**EXERCISE DIRECTIONS**
Your answer should be every line from the records that contains "touches".
--------
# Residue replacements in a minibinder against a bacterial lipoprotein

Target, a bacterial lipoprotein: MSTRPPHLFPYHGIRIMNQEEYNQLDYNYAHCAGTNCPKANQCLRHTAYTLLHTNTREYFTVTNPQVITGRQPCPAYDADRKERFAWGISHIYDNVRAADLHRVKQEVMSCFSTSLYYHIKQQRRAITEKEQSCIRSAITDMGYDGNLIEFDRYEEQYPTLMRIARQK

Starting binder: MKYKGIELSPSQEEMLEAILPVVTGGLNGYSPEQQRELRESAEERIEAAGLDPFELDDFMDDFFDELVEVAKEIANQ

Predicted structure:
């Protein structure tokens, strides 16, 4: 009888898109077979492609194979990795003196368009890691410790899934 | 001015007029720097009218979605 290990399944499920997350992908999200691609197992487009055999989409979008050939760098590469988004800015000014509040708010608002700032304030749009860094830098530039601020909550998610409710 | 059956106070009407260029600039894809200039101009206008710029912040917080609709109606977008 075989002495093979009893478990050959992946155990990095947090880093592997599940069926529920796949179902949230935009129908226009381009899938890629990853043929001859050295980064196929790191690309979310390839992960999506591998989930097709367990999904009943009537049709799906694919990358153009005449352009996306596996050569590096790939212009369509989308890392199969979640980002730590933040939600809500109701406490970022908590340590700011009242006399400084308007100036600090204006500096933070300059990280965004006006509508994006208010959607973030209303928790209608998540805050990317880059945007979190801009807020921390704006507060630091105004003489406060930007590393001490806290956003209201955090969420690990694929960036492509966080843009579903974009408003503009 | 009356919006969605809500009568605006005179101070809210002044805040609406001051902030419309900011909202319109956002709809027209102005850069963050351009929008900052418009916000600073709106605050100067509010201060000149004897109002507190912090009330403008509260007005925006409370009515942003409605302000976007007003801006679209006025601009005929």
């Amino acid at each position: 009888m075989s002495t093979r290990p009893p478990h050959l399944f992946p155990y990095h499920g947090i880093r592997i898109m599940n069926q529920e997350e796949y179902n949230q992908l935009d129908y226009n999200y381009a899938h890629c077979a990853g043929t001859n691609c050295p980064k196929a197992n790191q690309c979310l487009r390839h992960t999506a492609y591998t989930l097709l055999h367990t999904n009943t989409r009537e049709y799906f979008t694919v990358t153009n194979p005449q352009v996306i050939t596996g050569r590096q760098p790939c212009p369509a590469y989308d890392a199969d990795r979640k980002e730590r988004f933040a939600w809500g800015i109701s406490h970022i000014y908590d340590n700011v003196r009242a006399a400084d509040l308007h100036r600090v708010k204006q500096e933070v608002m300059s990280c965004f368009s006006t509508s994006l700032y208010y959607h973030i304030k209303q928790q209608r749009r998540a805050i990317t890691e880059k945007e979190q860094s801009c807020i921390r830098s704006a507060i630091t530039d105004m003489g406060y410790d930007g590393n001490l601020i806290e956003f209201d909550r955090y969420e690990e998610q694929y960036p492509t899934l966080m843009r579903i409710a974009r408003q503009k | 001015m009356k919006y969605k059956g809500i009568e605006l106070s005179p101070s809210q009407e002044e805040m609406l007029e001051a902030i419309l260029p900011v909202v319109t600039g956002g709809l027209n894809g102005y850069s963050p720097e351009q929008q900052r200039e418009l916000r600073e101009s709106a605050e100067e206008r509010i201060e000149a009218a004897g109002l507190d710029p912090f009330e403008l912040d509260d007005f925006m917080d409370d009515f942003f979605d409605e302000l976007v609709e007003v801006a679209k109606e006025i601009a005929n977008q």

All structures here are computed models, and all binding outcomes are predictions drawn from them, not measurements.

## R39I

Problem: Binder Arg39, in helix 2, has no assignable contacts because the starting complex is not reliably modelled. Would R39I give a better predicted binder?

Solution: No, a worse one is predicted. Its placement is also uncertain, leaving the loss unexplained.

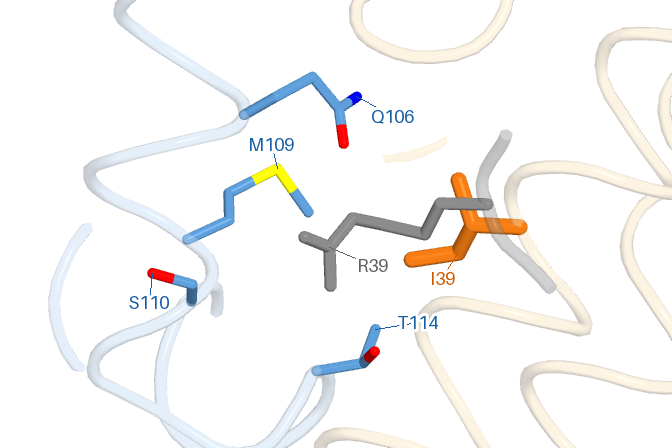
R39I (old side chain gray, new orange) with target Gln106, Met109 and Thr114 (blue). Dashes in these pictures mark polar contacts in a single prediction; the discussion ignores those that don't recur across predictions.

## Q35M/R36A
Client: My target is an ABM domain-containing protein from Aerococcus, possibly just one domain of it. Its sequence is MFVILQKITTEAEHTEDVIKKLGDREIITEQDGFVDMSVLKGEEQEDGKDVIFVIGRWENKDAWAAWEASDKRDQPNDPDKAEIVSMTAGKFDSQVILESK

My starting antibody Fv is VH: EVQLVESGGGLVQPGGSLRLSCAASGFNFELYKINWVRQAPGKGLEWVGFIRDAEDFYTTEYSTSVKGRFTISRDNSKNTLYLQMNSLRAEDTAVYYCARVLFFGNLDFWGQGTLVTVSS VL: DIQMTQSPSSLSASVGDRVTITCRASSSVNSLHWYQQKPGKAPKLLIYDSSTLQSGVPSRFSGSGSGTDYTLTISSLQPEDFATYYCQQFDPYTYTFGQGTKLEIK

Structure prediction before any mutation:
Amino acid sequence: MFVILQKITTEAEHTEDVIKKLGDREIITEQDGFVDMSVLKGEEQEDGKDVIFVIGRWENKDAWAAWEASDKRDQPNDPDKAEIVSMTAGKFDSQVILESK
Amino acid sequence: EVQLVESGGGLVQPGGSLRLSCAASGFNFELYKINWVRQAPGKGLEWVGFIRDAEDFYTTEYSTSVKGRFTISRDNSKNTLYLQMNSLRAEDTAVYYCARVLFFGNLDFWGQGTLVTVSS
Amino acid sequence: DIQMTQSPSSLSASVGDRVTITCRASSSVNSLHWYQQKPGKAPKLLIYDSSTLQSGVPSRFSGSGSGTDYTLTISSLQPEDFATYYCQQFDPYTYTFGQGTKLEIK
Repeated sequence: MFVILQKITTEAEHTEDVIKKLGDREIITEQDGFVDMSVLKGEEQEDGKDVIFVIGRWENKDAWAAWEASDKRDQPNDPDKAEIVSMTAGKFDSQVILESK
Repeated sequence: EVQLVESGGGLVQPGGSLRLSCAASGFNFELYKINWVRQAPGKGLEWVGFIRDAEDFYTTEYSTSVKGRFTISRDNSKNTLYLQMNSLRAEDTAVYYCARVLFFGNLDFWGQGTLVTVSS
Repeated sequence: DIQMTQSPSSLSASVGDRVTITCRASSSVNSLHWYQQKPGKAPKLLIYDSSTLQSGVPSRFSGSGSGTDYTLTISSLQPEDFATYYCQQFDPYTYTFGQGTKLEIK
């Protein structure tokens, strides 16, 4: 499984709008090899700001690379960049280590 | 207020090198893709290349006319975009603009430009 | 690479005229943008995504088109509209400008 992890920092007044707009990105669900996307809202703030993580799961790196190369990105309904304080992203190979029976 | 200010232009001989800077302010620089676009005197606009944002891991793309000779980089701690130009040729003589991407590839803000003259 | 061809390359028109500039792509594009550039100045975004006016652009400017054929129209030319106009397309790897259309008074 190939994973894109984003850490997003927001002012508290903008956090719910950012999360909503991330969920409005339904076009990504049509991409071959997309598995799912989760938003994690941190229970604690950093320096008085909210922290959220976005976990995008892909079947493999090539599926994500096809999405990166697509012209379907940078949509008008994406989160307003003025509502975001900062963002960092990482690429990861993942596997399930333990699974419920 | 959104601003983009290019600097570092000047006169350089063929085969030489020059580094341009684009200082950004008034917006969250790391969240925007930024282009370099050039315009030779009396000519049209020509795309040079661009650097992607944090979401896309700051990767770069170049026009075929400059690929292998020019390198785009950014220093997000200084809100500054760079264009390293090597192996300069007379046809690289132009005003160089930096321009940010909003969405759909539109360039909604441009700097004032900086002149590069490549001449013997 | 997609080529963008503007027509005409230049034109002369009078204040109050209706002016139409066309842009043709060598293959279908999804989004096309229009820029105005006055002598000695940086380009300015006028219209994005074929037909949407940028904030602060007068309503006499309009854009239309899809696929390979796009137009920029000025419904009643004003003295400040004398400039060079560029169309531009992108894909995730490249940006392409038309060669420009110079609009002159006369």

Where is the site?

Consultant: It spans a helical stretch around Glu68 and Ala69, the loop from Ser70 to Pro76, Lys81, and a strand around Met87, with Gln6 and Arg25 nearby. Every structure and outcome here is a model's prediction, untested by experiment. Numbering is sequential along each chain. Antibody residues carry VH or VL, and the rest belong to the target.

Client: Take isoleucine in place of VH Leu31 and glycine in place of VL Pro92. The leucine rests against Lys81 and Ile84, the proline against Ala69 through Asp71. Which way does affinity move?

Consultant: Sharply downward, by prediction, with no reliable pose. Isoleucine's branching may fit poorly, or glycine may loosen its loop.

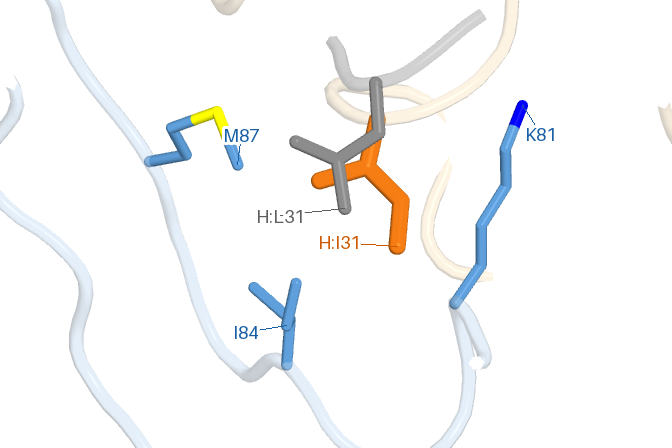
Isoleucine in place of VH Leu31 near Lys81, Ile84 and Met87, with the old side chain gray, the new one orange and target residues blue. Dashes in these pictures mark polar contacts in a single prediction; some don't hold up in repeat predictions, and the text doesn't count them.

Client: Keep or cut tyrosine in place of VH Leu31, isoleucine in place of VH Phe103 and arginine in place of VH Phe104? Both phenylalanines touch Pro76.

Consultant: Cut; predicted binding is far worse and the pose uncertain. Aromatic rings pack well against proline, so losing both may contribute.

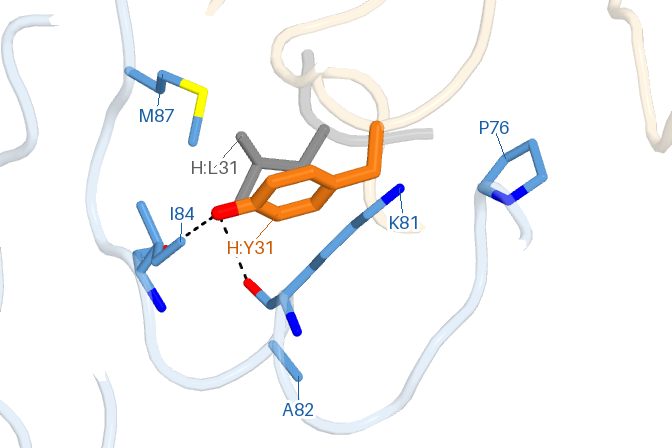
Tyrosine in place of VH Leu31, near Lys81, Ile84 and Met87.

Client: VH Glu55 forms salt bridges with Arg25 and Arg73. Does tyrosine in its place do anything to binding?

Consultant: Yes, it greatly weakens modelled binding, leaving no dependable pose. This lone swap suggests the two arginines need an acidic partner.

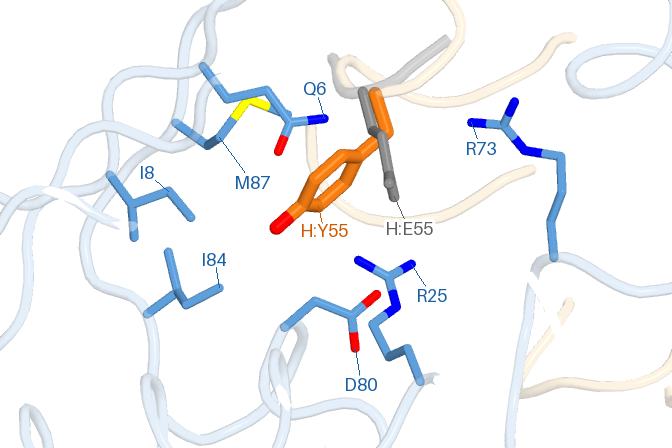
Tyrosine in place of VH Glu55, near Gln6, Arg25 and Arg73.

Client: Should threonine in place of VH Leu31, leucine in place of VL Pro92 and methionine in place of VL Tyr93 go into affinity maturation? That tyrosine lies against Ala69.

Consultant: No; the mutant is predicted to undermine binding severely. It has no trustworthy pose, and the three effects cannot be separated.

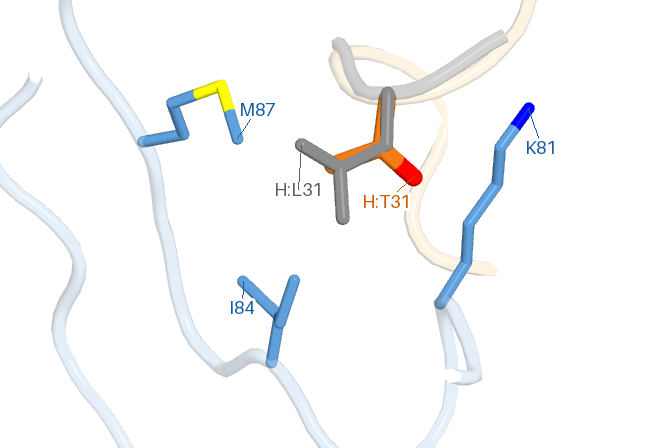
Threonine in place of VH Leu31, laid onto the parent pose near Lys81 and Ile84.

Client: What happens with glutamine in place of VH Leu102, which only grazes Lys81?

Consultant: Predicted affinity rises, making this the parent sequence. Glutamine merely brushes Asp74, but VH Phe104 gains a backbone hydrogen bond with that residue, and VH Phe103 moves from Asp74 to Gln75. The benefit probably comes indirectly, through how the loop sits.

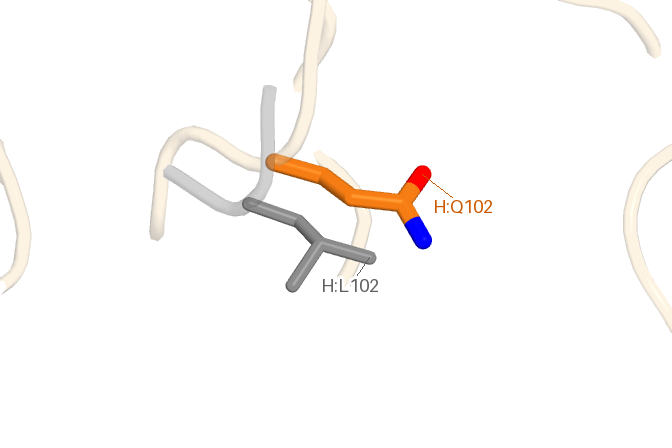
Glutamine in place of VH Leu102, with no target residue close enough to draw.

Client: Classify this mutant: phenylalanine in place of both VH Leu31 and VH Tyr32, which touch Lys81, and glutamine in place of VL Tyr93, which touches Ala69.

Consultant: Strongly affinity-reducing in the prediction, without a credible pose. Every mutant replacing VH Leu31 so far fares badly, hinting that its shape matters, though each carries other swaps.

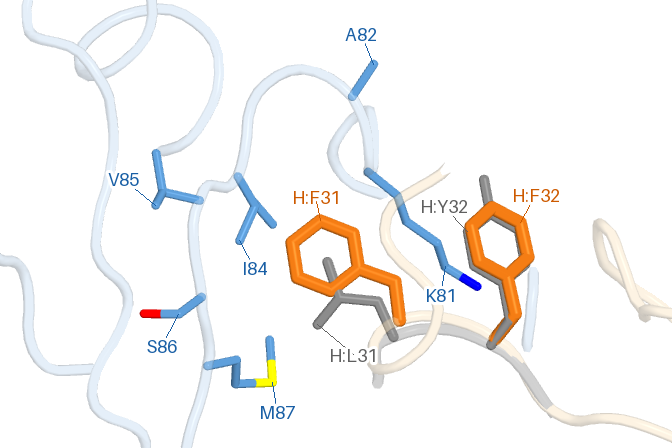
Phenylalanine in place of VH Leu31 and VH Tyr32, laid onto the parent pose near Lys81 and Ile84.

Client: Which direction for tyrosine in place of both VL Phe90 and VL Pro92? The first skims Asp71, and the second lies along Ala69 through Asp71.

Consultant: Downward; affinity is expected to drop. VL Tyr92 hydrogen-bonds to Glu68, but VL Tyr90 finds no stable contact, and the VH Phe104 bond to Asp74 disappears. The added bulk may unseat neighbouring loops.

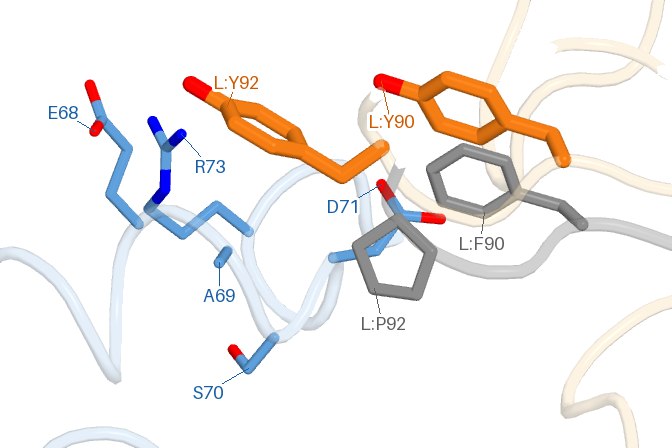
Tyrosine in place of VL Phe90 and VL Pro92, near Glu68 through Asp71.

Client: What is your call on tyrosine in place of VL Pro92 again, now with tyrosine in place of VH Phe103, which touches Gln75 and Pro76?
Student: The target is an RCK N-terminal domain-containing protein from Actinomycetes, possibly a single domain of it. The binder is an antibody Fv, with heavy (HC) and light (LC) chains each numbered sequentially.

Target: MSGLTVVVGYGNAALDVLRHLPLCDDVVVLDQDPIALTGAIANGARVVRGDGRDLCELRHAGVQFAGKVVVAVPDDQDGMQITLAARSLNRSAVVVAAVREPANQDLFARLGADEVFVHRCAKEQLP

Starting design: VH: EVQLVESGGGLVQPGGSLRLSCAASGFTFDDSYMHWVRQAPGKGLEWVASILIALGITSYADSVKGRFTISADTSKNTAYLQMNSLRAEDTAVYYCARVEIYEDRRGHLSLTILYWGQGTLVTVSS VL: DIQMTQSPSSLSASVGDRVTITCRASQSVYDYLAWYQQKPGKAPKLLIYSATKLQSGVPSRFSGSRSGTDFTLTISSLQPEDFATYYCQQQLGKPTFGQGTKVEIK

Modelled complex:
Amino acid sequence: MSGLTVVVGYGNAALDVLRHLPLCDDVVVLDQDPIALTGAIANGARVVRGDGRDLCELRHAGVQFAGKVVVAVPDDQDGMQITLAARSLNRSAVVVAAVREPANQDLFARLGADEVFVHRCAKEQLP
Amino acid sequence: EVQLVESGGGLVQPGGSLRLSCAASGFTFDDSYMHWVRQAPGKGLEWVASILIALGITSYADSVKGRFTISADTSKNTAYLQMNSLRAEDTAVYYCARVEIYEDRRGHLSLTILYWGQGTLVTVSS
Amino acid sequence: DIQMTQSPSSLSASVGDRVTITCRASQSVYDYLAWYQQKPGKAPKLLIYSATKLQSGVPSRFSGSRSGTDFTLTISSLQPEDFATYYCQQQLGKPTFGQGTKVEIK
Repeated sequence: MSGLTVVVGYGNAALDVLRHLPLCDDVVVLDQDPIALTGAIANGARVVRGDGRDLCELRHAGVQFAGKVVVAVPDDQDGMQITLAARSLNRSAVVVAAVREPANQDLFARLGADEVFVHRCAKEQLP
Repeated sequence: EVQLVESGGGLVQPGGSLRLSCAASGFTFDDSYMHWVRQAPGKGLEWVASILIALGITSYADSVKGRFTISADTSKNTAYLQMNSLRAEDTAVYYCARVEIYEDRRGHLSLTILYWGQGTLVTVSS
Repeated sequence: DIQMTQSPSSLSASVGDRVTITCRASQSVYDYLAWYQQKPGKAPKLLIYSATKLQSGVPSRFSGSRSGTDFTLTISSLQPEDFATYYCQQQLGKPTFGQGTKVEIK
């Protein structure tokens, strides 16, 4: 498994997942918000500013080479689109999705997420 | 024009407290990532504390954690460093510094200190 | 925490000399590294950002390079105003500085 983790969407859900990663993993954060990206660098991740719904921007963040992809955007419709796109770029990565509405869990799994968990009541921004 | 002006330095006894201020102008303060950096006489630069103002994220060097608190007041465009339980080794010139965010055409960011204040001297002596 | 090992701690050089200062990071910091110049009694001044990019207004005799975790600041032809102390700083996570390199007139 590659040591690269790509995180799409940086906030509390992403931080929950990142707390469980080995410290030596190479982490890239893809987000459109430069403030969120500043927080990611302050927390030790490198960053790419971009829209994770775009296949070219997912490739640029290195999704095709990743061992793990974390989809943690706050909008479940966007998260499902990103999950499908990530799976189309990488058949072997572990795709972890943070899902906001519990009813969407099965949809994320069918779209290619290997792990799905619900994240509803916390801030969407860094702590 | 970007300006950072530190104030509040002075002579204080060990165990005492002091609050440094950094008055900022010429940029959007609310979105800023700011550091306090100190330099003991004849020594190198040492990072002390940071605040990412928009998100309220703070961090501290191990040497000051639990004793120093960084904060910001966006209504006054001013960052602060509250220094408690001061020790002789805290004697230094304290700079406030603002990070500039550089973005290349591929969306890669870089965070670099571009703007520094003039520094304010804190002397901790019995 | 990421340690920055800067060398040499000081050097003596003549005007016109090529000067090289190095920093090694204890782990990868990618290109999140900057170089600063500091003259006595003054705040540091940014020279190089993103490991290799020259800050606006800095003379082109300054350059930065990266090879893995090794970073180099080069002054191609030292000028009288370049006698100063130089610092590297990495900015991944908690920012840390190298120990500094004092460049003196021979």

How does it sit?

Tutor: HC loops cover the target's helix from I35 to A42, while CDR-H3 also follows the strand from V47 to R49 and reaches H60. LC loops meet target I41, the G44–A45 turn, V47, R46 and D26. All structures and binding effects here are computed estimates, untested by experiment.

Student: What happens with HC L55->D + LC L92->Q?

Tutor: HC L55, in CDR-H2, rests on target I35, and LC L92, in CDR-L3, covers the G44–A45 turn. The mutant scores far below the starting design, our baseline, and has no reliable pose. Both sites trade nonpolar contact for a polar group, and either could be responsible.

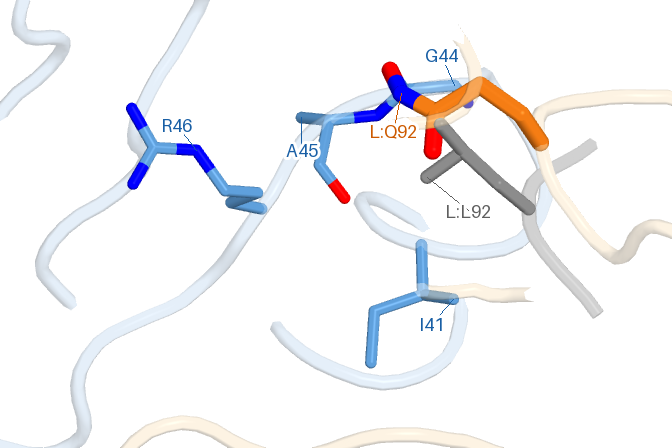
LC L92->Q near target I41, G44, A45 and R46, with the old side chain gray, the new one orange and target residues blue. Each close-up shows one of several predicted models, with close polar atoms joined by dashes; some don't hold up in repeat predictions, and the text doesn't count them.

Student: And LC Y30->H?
--------
**RESULT FOR THIS TASK**
Client: Classify this mutant: phenylalanine in place of both VH Leu31 and VH Tyr32, which touch Lys81, and glutamine in place of VL Tyr93, which touches Ala69.
Client: What is your call on tyrosine in place of VL Pro92 again, now with tyrosine in place of VH Phe103, which touches Gln75 and Pro76?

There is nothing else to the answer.